Mittwoch, 22. September 2010
The best is always yet to come
Ah, die Kavallerie des Kontrollverlustes reitet wieder: Jens Best, einer der, ähm, Vordenker der Daseinsdigitalität hält - man ahnt es bereits - ein erneutes Plädoyer für das, was er so digitale Öffentlichkeit nennt. Da ist von open data als Pflicht der Politik die Rede, datenbasierte Reduktion dieser erweiterten sozialen Komplexität dürfe nicht verhindert werden. Da konnte ich zwar nicht mehr so recht folgen, aber die größte Sorge des Verfassers scheint zu sein, dass übertriebener Datenschutz den Spaßfaktor der digitalen Spielwiese dramatisch einschränken könnte. Nicht, dass aktuell irgendwo in der Politik eine Verschärfung von Datenschutz-Regelungen ernsthaft diskutiert würde, aber das muss einen bekennenden Aktivisten wie Jens Best ja nicht davon abhalten, das ganze (und von ihm offenkundig nur lückenhaft verstandene) Konzept von Datenschutz mal eben pauschal zu diskreditieren: Der in Teilen aus der Erfahrung historischer Ungerechtigkeit geschaffene Datenschutz degradiert sein Objekt auf die Rolle des Opfers. Welch ein einschränkendes Verständnis von Bürgerlichkeit wird damit transportiert?

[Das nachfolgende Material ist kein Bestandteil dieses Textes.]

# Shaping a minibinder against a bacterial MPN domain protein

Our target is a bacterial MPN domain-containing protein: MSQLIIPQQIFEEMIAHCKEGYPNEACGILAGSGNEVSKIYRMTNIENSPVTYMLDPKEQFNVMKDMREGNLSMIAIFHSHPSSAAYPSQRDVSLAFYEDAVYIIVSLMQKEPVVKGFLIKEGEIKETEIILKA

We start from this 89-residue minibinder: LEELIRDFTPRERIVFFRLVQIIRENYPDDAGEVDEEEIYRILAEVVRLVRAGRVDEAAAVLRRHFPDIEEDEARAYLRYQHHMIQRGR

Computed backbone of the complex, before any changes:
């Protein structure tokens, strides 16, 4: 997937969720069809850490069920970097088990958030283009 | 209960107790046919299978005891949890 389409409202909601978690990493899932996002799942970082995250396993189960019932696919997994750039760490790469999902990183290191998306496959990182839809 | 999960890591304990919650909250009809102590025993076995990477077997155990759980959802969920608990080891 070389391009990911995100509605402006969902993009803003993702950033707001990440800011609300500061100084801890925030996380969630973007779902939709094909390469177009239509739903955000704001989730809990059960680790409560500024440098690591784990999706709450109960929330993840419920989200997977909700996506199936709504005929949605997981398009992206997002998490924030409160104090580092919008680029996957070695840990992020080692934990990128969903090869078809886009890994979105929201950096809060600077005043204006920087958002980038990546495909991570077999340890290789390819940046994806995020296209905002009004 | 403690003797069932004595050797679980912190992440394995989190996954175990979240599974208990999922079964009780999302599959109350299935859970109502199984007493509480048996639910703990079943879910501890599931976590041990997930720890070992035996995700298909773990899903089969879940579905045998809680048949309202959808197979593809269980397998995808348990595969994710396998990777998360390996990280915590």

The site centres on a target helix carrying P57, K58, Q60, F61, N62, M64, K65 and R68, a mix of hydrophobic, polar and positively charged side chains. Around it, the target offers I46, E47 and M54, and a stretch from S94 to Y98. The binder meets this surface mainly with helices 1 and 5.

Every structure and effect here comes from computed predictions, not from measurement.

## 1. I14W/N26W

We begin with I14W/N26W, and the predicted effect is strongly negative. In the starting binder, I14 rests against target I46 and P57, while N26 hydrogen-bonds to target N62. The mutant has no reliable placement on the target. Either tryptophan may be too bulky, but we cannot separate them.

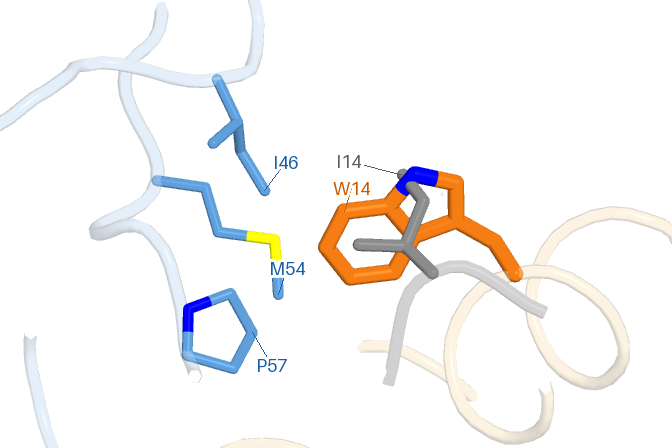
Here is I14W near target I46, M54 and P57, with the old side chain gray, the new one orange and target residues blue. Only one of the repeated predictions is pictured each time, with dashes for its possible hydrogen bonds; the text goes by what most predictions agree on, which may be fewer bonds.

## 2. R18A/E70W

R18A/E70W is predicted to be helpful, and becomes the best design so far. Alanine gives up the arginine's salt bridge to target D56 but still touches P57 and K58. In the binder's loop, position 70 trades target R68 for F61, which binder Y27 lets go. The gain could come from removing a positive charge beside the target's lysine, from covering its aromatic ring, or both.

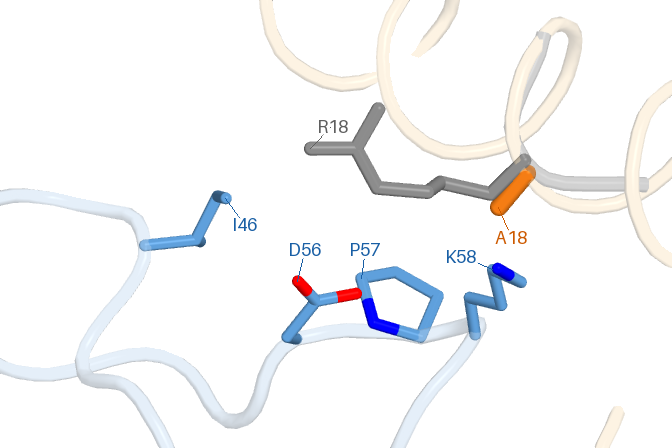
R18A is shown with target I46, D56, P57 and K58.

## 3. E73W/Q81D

Aha. Dieser kruden Logik folgend degradiert der Mutterschutz die Frauen dann auch zu blöden Gebärmaschinen, die es selber nicht gebacken kriegen, ihr Leben neu zu organisieren. Und Verbraucherschutz macht uns alle zu verblendeten Idioten, die ohne helfende Handreichung nicht zu einer vernünftigen Kaufentscheidung fähig sind? Da darf man ja auch mal fragen, was hier denn bitteschön für ein Menschenbild dahintersteht.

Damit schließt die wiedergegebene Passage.